• [Exercise]: Filter the entries below, keeping only lines with "where".

• [Data provided]:
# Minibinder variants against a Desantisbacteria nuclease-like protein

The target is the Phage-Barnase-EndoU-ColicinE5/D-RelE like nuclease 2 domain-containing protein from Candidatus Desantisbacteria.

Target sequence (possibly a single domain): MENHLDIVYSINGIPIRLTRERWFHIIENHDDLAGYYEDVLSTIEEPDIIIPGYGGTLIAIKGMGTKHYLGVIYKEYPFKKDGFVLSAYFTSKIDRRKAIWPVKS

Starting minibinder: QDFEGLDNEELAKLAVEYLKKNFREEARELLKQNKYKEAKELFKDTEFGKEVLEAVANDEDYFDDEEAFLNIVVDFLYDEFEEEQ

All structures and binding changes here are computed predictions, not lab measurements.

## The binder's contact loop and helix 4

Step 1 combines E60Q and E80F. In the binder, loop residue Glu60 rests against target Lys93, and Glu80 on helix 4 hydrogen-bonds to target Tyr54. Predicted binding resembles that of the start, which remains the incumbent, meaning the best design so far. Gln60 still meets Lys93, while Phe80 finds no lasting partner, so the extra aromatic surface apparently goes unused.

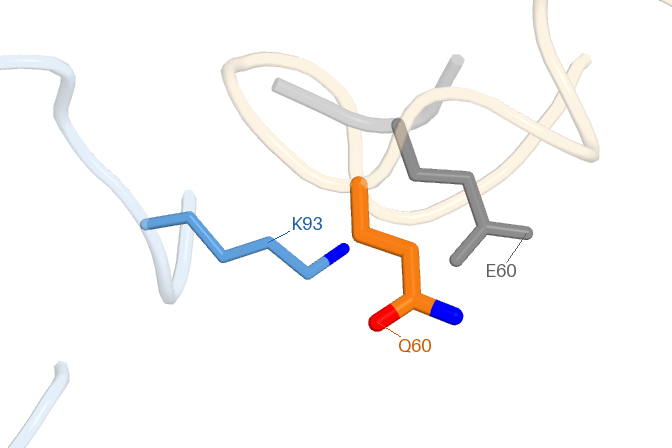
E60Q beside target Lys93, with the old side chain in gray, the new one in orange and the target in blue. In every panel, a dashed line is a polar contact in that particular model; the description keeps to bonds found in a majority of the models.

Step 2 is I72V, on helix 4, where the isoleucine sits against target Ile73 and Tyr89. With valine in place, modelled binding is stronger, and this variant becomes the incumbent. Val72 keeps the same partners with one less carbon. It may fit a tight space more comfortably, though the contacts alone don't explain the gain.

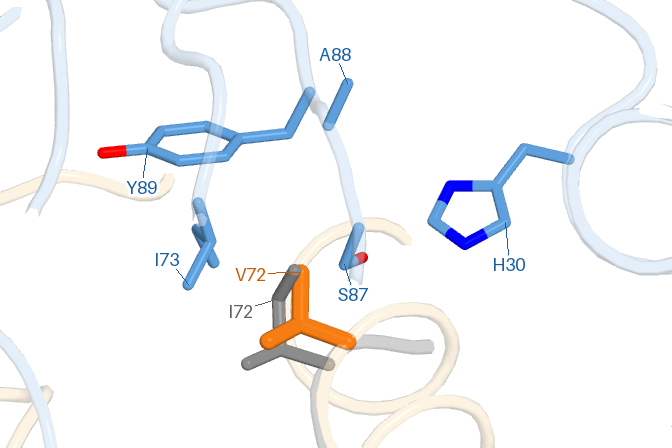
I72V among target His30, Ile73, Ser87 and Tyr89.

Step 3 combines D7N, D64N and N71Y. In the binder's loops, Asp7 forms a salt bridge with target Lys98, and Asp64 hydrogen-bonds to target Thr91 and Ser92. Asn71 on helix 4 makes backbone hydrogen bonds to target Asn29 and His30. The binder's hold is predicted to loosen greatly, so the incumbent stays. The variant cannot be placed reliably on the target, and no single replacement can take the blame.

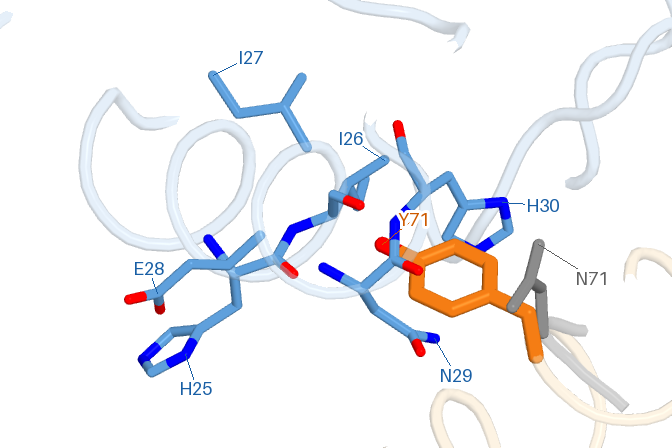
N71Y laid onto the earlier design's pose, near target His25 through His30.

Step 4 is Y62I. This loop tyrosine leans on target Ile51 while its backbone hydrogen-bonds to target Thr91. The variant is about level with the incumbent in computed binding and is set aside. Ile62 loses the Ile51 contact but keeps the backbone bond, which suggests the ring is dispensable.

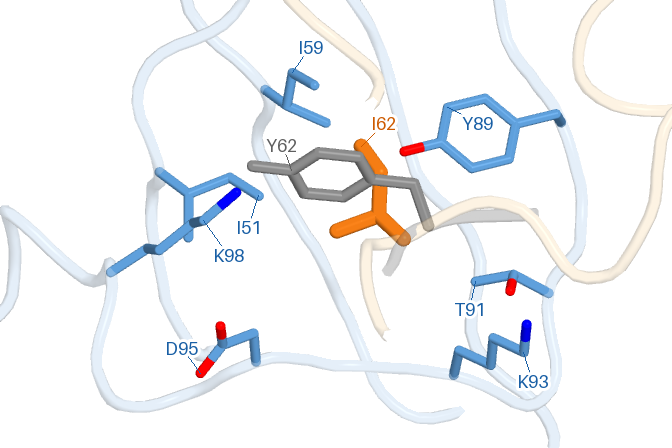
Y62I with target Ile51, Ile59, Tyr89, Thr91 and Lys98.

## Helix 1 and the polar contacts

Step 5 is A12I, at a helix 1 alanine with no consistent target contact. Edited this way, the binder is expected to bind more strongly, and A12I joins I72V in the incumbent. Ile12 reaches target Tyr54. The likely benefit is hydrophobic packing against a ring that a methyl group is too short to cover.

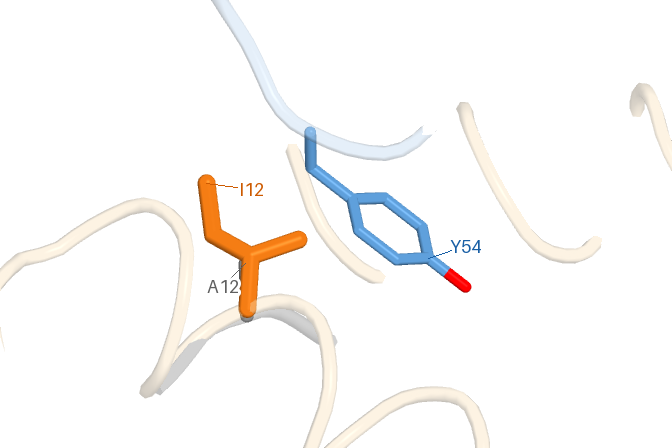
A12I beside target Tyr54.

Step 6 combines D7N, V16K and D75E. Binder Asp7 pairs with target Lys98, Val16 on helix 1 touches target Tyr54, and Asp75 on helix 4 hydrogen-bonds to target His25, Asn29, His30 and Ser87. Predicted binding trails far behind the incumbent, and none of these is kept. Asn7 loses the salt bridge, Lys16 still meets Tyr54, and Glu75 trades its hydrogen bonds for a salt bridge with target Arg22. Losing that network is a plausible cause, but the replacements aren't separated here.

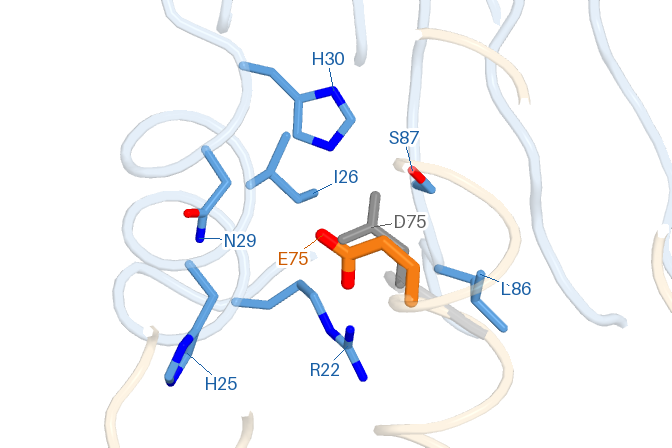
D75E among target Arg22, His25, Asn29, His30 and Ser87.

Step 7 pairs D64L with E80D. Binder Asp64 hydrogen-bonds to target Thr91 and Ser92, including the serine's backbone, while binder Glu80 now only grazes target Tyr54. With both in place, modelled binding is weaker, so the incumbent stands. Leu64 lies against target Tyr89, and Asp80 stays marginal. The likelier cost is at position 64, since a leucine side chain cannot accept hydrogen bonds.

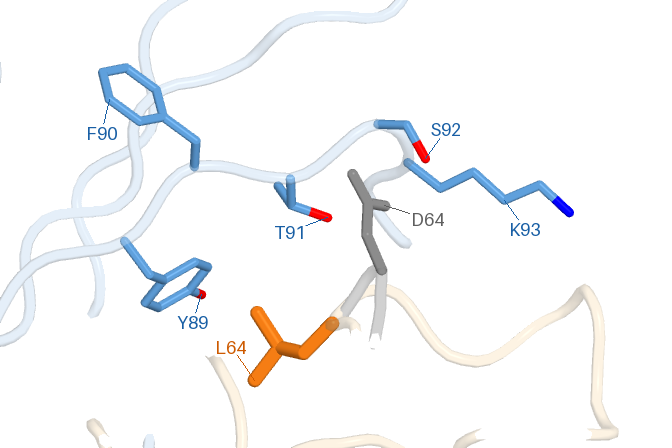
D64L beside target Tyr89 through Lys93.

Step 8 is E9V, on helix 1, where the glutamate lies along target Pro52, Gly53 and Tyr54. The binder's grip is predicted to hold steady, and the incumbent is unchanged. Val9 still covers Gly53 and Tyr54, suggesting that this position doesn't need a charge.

• [Answer space]:
Step 2 is I72V, on helix 4, where the isoleucine sits against target Ile73 and Tyr89. With valine in place, modelled binding is stronger, and this variant becomes the incumbent. Val72 keeps the same partners with one less carbon. It may fit a tight space more comfortably, though the contacts alone don't explain the gain.
Step 8 is E9V, on helix 1, where the glutamate lies along target Pro52, Gly53 and Tyr54. The binder's grip is predicted to hold steady, and the incumbent is unchanged. Val9 still covers Gly53 and Tyr54, suggesting that this position doesn't need a charge.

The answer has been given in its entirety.